++++ Records for this exercise ++++
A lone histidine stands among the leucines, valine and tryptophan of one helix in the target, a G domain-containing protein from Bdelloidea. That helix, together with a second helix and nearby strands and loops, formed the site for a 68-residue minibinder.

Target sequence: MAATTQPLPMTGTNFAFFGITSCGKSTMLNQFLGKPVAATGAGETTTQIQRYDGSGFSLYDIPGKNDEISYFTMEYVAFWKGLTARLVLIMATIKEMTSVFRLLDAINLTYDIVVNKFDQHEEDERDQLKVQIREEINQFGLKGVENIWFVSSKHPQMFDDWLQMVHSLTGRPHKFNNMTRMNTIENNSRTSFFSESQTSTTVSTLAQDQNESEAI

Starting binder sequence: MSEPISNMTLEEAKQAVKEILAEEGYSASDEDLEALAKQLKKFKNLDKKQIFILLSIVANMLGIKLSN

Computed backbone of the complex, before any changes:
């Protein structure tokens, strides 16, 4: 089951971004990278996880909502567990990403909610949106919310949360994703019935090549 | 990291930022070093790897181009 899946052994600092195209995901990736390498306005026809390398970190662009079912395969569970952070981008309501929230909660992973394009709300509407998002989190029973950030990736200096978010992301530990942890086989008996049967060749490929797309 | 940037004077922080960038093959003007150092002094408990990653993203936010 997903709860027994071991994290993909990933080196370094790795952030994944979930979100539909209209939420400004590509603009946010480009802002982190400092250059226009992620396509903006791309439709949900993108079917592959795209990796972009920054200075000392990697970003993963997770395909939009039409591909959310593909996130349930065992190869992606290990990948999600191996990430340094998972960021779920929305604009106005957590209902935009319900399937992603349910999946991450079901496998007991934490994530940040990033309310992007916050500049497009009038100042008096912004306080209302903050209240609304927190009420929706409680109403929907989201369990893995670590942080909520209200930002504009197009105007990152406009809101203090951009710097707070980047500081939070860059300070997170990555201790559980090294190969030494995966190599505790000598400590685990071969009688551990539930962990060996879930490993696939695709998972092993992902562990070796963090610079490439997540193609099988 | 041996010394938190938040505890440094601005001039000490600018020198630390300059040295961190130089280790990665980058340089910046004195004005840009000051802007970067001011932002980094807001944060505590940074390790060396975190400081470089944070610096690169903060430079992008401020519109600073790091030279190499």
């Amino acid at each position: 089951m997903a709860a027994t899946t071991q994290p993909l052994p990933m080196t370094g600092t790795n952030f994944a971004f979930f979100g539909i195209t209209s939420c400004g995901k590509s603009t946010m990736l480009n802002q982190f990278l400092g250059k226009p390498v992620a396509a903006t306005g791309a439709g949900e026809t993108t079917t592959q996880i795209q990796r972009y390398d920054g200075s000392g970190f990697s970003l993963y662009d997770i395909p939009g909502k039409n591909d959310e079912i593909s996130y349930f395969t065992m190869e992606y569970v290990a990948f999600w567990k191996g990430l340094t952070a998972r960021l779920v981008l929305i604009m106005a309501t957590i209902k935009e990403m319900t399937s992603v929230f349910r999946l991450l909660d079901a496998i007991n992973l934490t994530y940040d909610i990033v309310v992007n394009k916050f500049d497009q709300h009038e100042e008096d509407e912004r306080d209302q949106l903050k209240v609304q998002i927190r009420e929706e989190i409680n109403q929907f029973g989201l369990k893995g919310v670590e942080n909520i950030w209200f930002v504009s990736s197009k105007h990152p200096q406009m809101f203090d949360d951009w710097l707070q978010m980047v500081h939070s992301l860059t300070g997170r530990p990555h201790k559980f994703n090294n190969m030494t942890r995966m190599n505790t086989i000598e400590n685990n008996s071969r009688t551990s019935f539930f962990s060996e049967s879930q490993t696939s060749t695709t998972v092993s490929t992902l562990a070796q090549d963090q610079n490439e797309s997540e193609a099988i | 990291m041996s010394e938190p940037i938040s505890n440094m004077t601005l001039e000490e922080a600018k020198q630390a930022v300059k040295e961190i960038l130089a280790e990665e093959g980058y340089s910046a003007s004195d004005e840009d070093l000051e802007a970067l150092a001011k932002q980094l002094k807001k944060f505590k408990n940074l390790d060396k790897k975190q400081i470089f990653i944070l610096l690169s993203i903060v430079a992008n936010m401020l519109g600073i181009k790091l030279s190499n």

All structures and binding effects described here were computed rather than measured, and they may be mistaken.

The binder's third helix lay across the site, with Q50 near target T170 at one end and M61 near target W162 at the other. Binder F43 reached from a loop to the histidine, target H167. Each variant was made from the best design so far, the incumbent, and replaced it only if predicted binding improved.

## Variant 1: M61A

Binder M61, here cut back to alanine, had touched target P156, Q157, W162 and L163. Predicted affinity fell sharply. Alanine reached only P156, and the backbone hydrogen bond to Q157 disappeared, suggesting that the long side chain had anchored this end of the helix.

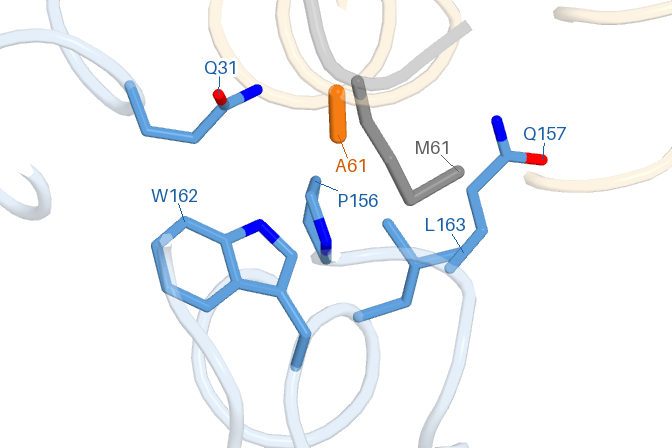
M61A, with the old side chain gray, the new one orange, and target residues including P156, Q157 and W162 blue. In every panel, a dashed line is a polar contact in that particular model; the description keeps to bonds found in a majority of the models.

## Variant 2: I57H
++++
++++ Records for this exercise ++++
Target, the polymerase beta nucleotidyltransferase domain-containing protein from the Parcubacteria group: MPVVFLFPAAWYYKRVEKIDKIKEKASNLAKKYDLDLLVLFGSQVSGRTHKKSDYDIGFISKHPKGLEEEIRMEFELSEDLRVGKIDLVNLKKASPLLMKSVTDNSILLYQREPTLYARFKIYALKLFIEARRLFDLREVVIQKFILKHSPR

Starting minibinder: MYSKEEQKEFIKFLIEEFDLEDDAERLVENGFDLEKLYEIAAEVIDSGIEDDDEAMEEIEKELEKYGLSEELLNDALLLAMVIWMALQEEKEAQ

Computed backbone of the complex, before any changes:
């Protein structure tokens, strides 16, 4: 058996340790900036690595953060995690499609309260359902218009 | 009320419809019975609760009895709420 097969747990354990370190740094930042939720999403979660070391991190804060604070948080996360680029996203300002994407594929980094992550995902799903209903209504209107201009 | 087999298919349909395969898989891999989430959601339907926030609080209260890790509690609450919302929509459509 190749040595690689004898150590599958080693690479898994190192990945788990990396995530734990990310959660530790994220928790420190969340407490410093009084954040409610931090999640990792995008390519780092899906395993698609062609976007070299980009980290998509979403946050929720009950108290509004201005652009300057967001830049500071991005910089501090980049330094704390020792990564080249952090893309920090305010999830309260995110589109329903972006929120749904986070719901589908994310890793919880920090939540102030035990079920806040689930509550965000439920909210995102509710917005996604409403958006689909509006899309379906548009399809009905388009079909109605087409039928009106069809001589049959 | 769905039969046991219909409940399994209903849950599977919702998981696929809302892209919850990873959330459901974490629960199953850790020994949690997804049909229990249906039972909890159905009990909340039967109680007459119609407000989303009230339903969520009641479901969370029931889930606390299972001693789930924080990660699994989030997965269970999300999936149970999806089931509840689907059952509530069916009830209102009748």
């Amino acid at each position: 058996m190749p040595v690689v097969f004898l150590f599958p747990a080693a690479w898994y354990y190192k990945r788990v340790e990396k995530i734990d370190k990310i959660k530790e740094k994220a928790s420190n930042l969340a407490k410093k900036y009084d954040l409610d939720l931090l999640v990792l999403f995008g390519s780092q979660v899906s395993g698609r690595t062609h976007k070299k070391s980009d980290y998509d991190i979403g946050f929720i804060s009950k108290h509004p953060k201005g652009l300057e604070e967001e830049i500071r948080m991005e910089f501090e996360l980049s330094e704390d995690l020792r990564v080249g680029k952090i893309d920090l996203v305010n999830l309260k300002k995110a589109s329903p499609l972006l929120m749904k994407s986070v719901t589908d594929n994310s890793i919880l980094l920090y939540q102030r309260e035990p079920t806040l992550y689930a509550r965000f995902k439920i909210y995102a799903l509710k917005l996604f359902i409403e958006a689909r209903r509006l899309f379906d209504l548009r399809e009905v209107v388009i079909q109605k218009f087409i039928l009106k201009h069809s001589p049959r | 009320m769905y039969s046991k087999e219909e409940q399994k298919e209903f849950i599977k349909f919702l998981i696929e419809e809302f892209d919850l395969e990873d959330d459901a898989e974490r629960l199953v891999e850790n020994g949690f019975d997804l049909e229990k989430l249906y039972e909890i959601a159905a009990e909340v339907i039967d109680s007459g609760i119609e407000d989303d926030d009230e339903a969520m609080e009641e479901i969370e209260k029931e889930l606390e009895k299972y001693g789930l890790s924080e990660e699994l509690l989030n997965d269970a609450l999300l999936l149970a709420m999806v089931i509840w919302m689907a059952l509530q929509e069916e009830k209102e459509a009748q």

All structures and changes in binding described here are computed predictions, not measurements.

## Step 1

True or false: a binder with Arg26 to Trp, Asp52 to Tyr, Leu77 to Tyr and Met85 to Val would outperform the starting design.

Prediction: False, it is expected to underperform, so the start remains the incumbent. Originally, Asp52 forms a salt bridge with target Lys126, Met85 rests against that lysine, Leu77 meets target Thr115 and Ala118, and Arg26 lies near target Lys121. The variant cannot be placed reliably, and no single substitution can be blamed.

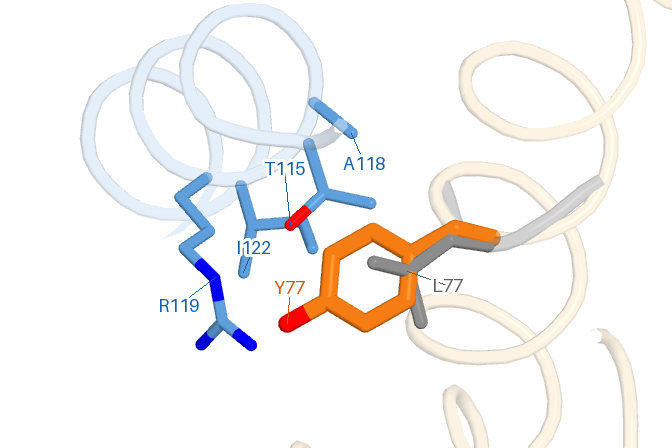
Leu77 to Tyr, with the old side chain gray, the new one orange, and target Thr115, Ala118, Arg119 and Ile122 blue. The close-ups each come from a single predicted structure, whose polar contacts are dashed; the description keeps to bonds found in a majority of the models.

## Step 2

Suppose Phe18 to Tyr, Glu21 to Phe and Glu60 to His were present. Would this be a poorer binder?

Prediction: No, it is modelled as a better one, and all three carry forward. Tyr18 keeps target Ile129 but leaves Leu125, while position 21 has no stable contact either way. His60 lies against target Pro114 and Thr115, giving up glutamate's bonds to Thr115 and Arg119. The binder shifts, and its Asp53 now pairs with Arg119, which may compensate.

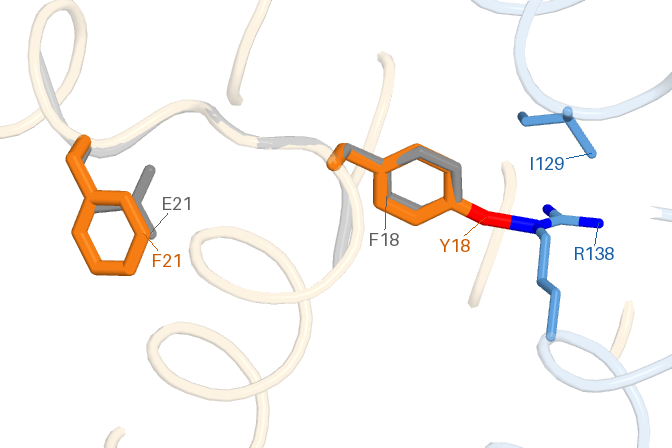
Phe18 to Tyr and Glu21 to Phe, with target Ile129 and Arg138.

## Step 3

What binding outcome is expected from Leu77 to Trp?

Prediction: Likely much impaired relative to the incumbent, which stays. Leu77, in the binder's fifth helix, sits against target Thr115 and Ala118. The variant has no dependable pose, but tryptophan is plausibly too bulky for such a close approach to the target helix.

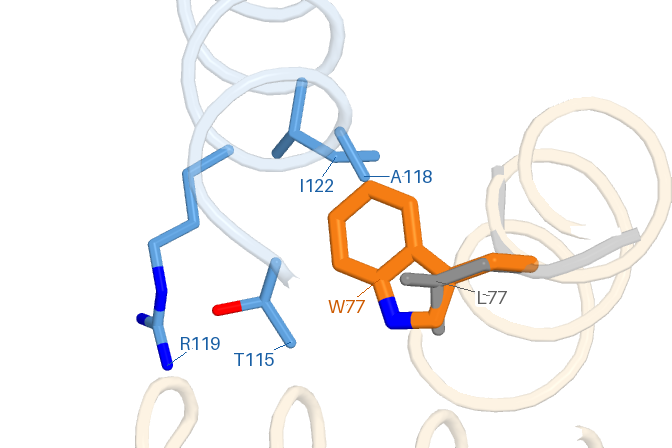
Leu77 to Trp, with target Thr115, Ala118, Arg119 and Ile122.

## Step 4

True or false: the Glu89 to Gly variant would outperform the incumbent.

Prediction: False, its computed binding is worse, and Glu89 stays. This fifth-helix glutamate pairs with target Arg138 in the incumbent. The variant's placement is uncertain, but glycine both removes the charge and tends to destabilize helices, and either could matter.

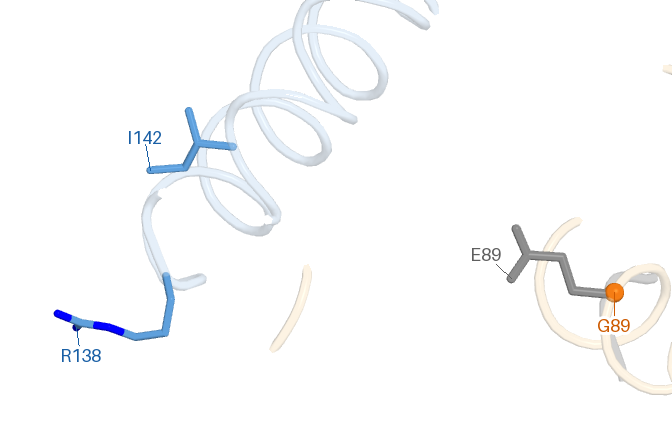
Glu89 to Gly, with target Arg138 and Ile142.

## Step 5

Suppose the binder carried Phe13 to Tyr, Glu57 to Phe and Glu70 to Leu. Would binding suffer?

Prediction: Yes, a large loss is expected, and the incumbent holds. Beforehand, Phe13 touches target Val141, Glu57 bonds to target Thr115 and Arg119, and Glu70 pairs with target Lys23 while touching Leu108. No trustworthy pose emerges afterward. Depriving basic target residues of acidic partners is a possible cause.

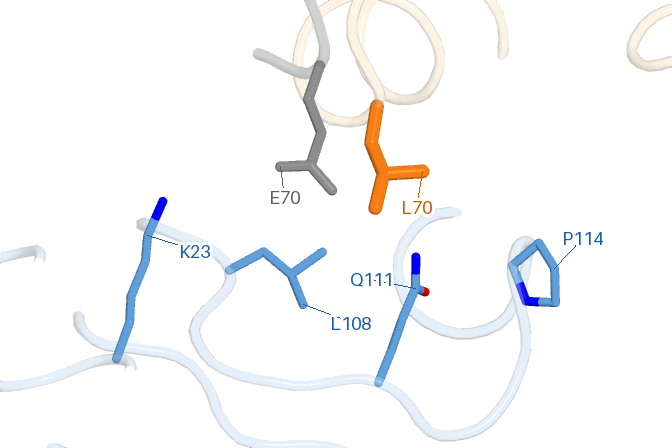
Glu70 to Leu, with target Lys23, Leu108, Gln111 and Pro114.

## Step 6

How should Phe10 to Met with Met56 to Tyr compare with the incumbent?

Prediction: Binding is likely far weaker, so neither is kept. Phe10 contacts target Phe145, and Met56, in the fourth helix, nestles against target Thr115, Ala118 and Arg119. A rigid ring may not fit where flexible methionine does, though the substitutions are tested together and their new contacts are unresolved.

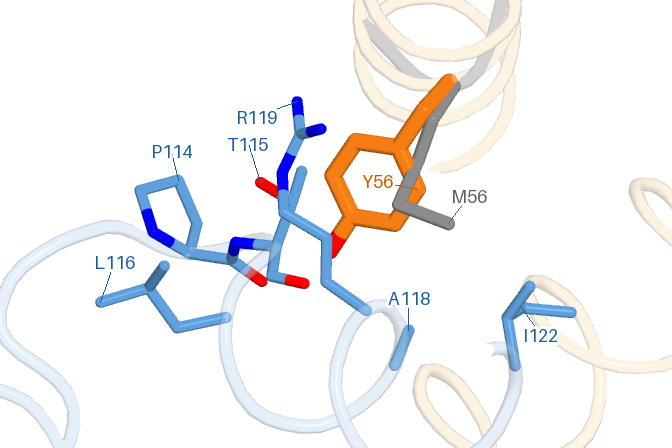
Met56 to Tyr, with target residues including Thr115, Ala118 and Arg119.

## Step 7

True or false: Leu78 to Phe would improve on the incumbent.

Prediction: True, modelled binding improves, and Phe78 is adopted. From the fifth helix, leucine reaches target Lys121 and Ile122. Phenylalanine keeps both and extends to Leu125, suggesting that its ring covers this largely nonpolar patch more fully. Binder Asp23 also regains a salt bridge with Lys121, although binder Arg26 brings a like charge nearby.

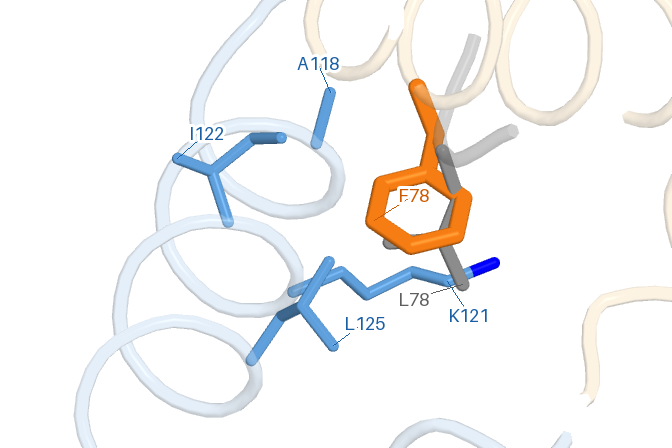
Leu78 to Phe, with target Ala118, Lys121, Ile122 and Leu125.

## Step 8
++++
What is needed
Transcribe exactly the lines above, beginning at the one with "The binder's third" and going up to and including the one with "## Variant 2: I57H". Pictures do not belong in the copy.

Exercise result
The binder's third helix lay across the site, with Q50 near target T170 at one end and M61 near target W162 at the other. Binder F43 reached from a loop to the histidine, target H167. Each variant was made from the best design so far, the incumbent, and replaced it only if predicted binding improved.

## Variant 1: M61A

Binder M61, here cut back to alanine, had touched target P156, Q157, W162 and L163. Predicted affinity fell sharply. Alanine reached only P156, and the backbone hydrogen bond to Q157 disappeared, suggesting that the long side chain had anchored this end of the helix.

M61A, with the old side chain gray, the new one orange, and target residues including P156, Q157 and W162 blue. In every panel, a dashed line is a polar contact in that particular model; the description keeps to bonds found in a majority of the models.

## Variant 2: I57H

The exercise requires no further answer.